We included nine studies involving 766 participants. There were no serious complications (infection requiring antibiotic treatment, blood transfusion, complications requiring unintended operation, cervical injury, uterine perforation, death or serious morbidity) in the trials included.
NO donors were more effective in cervical ripening comparing with placebo or no treatment. Baseline cervical dilatation before the procedure was higher in NO donors group (mean difference 0.30, 95% CI 0.01, 0.58) The cumulative force required to dilate the cervix to 8 mm (mean difference -4.29, 95% CI -9.92, 1.35), headache (RR 1.73, 95% CI 0.86, 3.46), abdominal pain (RR 0.87, 95% CI 0.50, 1.50) or patient satisfaction (RR 0.95, 95% CI 0.84, 1.07) were not different.
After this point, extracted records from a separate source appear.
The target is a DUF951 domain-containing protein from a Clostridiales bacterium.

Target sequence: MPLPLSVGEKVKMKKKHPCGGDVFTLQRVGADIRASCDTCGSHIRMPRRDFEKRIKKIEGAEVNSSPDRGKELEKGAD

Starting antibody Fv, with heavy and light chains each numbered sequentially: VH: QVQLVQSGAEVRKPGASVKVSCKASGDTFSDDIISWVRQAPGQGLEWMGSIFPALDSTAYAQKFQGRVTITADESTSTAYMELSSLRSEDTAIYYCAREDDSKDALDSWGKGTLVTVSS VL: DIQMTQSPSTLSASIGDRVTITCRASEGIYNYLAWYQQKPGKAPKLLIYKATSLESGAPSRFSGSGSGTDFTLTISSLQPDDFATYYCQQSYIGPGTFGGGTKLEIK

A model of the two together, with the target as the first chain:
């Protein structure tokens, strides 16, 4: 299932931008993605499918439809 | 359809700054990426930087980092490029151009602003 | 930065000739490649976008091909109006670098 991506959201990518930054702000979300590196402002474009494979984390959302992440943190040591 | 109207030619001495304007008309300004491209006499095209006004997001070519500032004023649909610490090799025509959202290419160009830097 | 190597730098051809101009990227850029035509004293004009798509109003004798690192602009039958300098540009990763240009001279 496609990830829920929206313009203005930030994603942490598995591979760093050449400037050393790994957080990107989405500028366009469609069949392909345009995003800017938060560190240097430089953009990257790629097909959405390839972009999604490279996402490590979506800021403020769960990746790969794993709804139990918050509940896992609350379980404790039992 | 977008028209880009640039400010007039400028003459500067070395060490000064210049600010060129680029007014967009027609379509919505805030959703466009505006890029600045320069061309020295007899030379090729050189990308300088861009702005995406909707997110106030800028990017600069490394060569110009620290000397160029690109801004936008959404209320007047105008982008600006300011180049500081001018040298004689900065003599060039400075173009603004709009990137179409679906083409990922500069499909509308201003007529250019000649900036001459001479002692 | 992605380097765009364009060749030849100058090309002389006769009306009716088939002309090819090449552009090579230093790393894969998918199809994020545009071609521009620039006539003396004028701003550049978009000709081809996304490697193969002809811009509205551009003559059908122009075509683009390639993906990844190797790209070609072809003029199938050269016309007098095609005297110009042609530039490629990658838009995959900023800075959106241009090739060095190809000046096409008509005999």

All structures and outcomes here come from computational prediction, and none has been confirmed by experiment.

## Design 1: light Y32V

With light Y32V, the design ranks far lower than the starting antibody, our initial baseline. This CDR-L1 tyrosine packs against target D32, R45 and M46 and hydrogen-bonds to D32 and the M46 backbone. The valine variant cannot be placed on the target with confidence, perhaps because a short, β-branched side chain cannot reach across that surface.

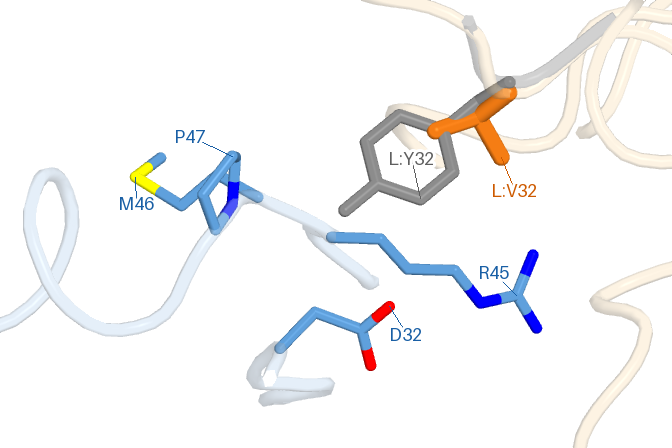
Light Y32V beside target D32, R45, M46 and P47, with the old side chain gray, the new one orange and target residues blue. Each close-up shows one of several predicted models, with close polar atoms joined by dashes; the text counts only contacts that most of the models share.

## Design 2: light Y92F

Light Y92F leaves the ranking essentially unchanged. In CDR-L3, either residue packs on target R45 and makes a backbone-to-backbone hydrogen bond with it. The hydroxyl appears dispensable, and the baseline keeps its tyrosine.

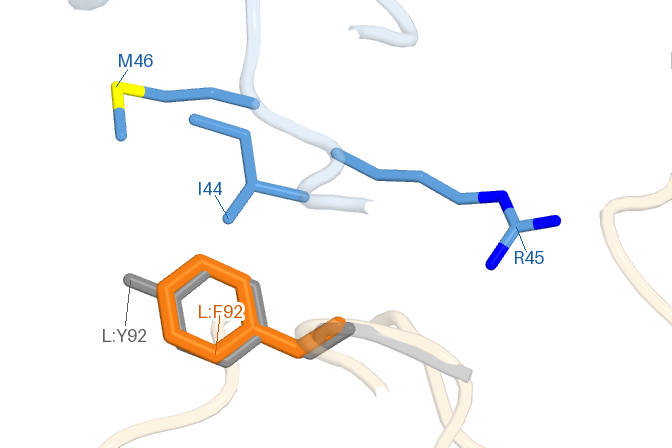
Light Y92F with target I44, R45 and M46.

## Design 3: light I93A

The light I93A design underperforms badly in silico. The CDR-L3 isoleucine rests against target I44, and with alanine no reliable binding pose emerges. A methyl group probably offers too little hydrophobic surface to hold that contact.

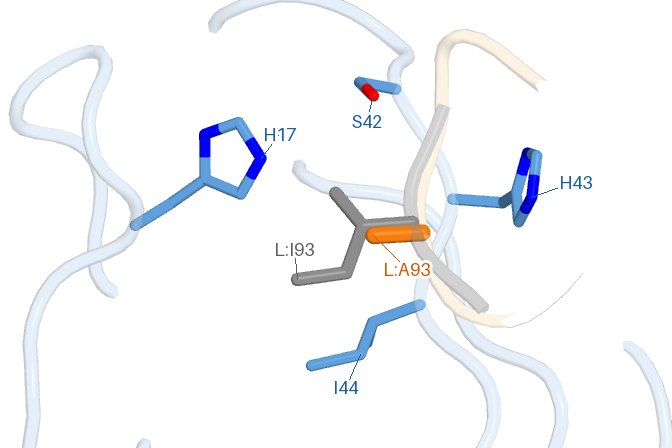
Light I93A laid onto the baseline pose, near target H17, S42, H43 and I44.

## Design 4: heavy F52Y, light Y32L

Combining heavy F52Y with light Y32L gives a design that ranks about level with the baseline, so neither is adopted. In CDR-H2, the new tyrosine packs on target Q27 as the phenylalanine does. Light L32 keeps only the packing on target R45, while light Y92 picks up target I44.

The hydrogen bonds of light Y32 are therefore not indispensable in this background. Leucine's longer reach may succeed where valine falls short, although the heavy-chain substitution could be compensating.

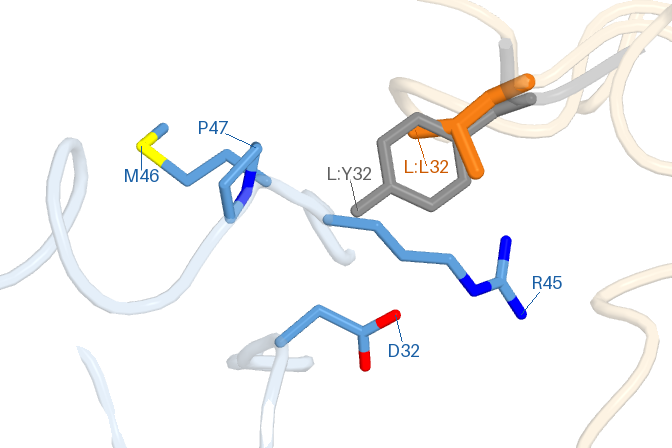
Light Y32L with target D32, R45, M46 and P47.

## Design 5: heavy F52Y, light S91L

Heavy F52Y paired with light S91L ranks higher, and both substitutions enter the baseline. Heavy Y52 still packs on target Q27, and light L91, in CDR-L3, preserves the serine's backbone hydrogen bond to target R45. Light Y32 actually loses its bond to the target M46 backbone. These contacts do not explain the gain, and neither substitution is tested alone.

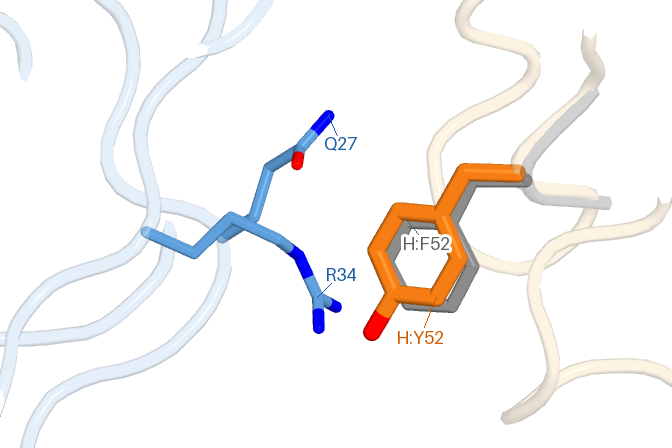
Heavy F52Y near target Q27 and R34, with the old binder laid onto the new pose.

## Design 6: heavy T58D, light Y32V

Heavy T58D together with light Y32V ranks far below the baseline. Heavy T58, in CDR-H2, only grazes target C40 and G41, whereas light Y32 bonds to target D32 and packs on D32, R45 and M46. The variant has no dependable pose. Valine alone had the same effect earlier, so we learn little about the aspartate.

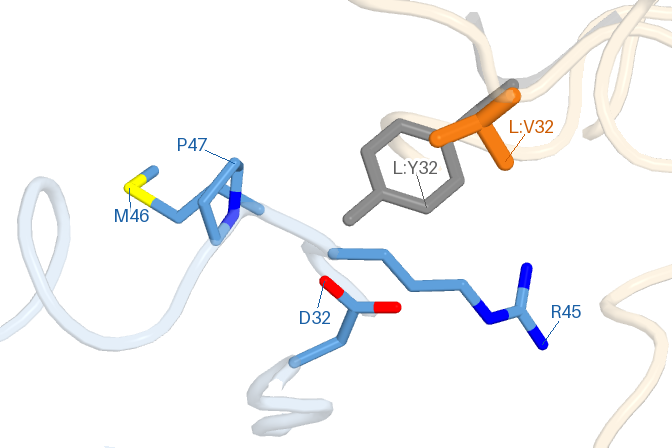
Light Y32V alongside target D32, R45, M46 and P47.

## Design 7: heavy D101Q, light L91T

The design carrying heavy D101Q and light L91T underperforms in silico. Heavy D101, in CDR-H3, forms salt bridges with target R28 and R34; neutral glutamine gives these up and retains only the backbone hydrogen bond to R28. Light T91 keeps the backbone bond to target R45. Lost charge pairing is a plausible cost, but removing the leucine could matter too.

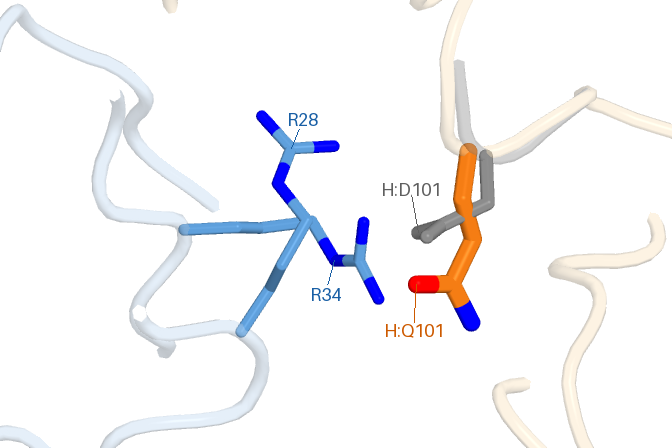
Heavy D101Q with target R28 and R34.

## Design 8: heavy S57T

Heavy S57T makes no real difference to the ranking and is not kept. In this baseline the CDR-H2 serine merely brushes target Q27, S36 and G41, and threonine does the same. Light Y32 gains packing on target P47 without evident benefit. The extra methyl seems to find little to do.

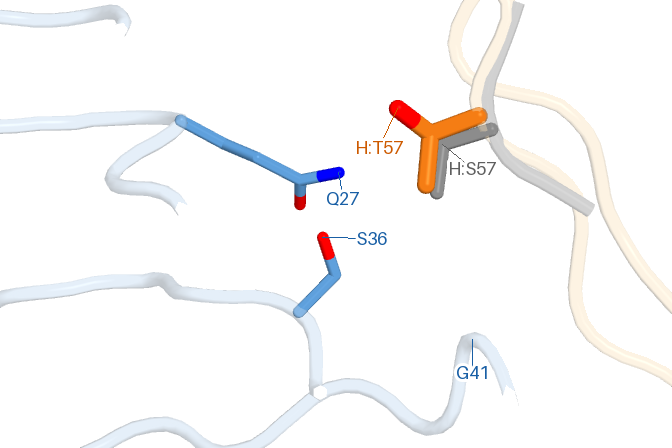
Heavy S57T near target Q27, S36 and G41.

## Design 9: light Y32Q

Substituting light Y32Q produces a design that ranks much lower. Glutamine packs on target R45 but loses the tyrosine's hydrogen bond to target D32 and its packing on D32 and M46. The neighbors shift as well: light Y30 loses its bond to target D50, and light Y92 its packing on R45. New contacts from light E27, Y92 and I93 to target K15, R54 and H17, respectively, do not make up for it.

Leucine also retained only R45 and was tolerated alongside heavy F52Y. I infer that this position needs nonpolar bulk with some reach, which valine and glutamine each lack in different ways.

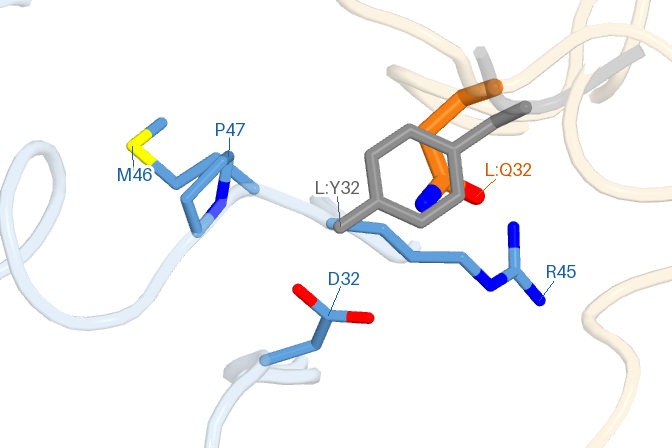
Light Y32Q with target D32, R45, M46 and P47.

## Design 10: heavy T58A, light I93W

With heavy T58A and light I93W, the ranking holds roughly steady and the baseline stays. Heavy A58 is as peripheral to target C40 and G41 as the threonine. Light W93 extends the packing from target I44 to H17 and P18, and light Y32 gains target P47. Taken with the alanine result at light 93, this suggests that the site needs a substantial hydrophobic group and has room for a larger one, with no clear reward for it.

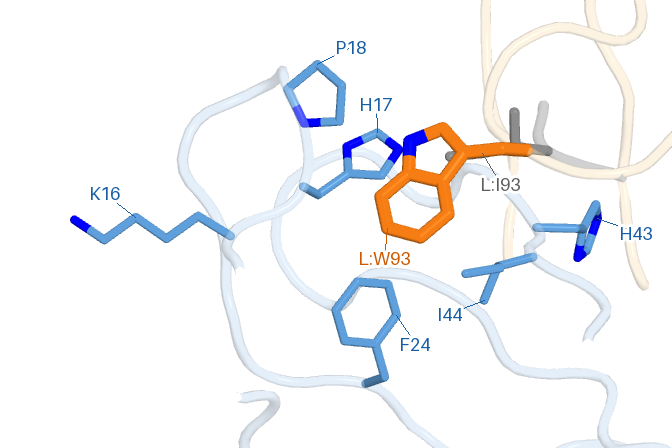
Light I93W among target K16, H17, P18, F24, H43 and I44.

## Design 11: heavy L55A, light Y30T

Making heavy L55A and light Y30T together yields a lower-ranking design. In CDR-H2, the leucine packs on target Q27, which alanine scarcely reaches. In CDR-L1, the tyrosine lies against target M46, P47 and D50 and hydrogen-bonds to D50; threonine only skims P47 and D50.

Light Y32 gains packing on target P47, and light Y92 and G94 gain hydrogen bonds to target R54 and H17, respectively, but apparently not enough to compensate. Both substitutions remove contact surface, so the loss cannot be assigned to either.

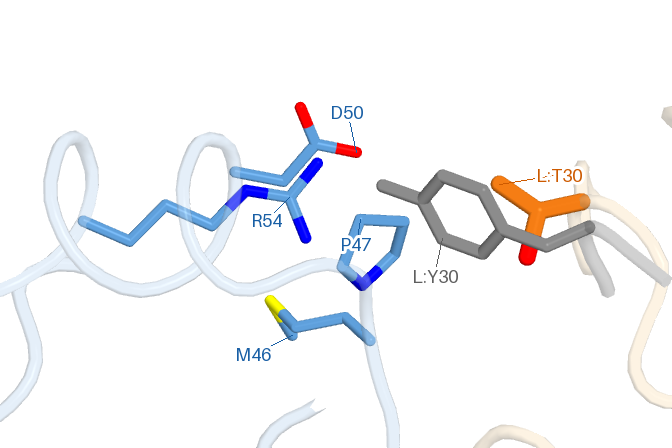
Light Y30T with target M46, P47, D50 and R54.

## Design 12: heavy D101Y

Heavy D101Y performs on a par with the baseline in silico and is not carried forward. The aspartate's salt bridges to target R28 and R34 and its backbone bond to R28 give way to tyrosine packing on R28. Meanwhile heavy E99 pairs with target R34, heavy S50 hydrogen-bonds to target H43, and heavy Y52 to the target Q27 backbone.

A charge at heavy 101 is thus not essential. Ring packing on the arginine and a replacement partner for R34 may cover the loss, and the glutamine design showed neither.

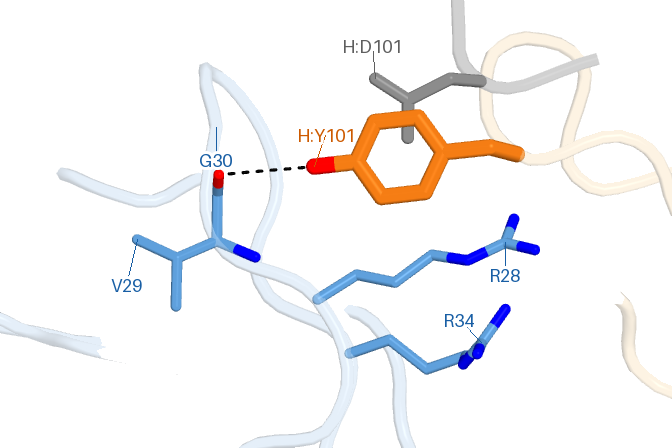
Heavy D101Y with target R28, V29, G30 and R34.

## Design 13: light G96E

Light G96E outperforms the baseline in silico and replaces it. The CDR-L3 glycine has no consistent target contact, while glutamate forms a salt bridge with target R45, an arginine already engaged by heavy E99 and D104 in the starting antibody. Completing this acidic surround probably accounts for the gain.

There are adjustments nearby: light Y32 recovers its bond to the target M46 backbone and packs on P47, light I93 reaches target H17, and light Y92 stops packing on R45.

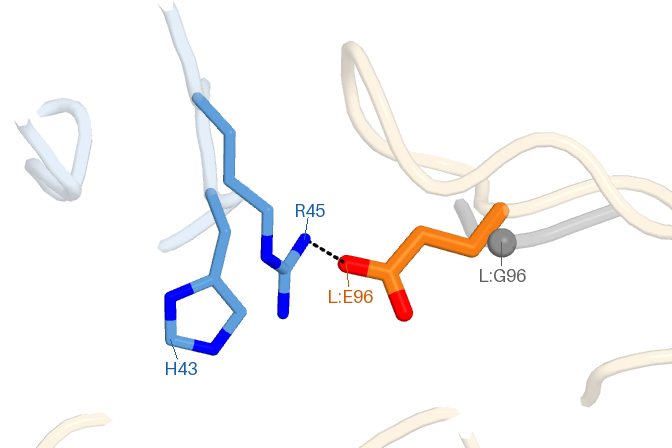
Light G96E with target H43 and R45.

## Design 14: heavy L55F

More nausea and vomiting occurred in the women who received a NO donor (RR 2.62, 95% CI 1.07, 6.45).
NO donors were inferior to prostaglandins for cervical ripening. The cumulative force required to dilate the cervix to 8-9 mm was higher (mean difference 13.12, 95% CI 9.72, 16.52) and baseline cervical dilatation was less (mean difference -0.73, 95% CI -1.01, -0.45) in the NO donor group. Side effects including headache (RR 5.13, 95% CI 3.29, 8.00), palpitation (RR 3.43, 95% CI 1.64, 7.15), dizziness (RR 3.29, 95% CI 1.46, 7.41) and intraoperative blood loss (mean difference 33.59 ml, 95% CI 24.50, 42.67) were also higher. However, abdominal pain (RR 0.33, 95% CI 0.25, 0.44) and vaginal bleeding (RR 0.14, 95% CI 0.07, 0.27) was less in the NO donor group. Patient satisfaction was not different.
One trial compared a NO donor with a NO donor plus prostaglandin. The cumulative force required to dilate the cervix to 8 mm was higher (mean difference 14.50, 95% CI 0.50, 28.50) in the NO donor group. There was no difference in headache (RR 0.88, 95% CI 0.38, 2.00), abdominal pain (RR 0.14, 95% CI 0.02, 1.07) or intraoperative blood loss (mean difference -50, 95% CI -164.19, 64.19).